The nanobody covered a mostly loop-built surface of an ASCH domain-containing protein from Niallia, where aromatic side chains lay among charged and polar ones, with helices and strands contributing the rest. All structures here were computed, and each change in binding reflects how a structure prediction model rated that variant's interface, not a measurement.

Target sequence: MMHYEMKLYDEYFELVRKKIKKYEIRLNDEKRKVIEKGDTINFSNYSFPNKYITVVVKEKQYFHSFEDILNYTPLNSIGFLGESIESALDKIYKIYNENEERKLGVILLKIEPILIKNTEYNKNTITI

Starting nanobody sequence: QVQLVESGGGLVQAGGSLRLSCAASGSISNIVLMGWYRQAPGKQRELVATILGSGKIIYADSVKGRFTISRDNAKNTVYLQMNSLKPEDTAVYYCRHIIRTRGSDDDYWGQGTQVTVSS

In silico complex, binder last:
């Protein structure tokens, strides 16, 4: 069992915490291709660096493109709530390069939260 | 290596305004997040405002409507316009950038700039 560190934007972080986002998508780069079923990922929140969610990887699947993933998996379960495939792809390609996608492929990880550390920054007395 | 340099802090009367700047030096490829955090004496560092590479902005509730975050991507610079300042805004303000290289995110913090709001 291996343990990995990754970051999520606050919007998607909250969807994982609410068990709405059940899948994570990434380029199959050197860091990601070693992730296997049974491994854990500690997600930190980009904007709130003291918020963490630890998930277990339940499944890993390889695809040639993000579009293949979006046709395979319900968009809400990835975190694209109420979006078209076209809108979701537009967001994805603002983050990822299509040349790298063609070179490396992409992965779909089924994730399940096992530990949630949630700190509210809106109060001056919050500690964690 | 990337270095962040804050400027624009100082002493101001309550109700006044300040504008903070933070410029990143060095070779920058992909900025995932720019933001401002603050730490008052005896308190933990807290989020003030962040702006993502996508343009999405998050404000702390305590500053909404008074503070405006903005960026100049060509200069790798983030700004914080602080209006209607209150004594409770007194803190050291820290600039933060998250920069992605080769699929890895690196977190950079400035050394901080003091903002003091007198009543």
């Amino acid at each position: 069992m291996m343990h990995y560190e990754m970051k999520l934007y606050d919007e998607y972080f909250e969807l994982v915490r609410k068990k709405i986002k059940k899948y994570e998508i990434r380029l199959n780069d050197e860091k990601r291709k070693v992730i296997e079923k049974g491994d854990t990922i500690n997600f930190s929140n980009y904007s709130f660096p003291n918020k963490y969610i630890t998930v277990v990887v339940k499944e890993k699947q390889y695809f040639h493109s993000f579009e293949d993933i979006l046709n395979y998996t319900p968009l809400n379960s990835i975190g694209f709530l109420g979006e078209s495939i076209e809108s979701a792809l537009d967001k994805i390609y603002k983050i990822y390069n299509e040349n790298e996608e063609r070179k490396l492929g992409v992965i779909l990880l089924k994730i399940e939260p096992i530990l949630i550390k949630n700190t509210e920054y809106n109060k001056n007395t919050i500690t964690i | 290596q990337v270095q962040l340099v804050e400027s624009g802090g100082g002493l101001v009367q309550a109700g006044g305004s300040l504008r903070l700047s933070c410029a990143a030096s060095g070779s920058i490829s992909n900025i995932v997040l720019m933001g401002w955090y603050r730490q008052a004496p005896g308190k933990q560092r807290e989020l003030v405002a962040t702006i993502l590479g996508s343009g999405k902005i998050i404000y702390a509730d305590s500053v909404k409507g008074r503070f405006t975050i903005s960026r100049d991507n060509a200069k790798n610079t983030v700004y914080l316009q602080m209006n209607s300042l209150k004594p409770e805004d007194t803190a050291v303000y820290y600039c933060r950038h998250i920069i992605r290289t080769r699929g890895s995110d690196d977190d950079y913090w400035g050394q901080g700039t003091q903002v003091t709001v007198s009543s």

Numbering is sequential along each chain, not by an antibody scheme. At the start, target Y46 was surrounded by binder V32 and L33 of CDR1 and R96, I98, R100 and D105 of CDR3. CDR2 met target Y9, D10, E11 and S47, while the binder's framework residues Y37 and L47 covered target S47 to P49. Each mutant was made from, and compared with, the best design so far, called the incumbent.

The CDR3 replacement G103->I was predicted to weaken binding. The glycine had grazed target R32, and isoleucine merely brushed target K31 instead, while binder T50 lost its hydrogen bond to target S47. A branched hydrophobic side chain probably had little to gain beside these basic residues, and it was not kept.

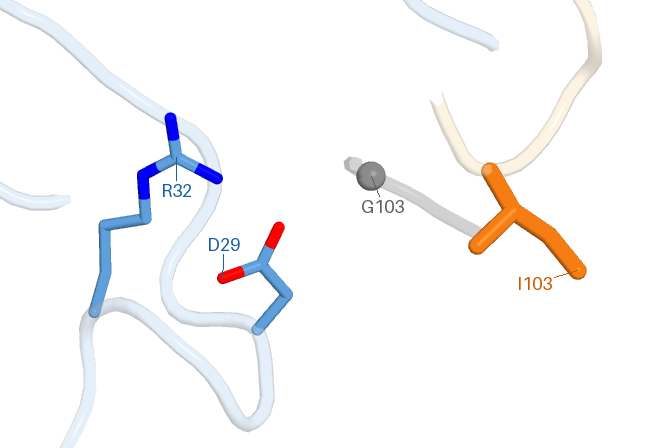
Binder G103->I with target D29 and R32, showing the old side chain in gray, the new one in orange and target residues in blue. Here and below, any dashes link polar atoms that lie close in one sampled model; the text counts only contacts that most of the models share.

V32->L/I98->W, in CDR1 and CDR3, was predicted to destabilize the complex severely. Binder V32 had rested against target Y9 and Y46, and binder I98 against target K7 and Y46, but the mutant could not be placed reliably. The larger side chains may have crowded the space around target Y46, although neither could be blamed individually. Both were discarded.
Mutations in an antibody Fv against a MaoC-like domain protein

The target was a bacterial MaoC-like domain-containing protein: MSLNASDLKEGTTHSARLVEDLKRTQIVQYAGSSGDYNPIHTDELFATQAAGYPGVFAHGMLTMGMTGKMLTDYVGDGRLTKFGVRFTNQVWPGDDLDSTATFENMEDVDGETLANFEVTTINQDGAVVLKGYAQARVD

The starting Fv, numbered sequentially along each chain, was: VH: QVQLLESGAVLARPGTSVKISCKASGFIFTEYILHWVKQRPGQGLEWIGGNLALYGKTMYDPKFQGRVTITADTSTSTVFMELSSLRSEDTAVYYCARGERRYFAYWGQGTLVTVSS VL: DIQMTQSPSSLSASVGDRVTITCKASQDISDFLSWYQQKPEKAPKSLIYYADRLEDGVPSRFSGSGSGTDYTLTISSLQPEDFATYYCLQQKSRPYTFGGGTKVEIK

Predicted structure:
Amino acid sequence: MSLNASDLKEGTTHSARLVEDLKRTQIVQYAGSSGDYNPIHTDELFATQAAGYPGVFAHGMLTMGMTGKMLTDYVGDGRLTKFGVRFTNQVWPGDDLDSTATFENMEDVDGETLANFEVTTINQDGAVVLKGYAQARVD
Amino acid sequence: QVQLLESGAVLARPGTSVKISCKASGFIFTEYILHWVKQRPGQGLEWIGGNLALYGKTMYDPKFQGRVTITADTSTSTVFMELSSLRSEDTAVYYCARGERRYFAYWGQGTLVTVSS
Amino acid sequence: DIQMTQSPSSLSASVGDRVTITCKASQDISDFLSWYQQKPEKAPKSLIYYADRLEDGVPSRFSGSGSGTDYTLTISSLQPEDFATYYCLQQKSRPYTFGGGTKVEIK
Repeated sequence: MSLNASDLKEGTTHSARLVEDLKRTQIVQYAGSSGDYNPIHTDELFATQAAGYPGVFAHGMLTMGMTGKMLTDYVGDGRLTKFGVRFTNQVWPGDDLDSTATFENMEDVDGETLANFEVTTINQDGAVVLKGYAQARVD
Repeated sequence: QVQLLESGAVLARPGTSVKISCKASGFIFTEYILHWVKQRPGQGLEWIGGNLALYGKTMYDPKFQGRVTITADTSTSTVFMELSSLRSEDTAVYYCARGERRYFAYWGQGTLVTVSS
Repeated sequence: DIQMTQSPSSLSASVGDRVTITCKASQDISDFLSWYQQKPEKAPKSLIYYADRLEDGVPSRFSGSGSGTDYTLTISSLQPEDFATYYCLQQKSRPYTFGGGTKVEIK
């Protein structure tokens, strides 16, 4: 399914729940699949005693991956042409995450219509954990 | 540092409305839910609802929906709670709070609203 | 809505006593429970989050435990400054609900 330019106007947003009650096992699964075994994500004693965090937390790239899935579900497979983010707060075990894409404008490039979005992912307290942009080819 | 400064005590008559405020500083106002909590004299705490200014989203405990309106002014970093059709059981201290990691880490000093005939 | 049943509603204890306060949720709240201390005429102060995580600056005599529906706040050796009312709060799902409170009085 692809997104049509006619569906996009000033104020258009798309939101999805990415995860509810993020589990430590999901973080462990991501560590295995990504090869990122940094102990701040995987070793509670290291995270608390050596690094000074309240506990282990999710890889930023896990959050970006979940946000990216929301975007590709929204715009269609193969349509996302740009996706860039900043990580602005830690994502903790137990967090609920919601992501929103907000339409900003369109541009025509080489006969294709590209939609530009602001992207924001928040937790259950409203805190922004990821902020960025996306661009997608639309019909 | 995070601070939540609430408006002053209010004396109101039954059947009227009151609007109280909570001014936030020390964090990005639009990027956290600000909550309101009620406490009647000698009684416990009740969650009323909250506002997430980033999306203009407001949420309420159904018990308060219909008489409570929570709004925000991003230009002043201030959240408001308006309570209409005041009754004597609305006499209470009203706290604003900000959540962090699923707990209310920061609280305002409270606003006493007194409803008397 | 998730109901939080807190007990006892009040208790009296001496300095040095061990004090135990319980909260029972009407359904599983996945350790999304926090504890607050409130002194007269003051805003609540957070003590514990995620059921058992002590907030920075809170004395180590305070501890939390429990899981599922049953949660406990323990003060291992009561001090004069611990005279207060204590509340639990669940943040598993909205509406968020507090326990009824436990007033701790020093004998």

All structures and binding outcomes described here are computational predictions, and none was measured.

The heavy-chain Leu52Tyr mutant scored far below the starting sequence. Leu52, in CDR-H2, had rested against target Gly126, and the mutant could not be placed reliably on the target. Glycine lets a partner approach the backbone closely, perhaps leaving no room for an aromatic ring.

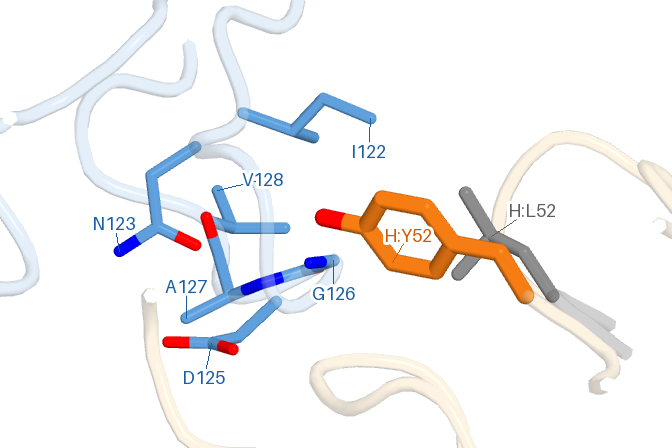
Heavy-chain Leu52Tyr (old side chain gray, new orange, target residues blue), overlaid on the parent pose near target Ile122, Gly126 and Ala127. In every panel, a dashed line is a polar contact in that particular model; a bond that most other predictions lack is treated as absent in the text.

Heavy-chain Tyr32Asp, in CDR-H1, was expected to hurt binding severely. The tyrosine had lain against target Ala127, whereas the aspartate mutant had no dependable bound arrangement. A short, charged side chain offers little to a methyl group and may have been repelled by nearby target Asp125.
══════
= What to do =
For each line in the data that contains the string "antibody", give a copy of that line.

= Written reply =
Numbering is sequential along each chain, not by an antibody scheme. At the start, target Y46 was surrounded by binder V32 and L33 of CDR1 and R96, I98, R100 and D105 of CDR3. CDR2 met target Y9, D10, E11 and S47, while the binder's framework residues Y37 and L47 covered target S47 to P49. Each mutant was made from, and compared with, the best design so far, called the incumbent.
Mutations in an antibody Fv against a MaoC-like domain protein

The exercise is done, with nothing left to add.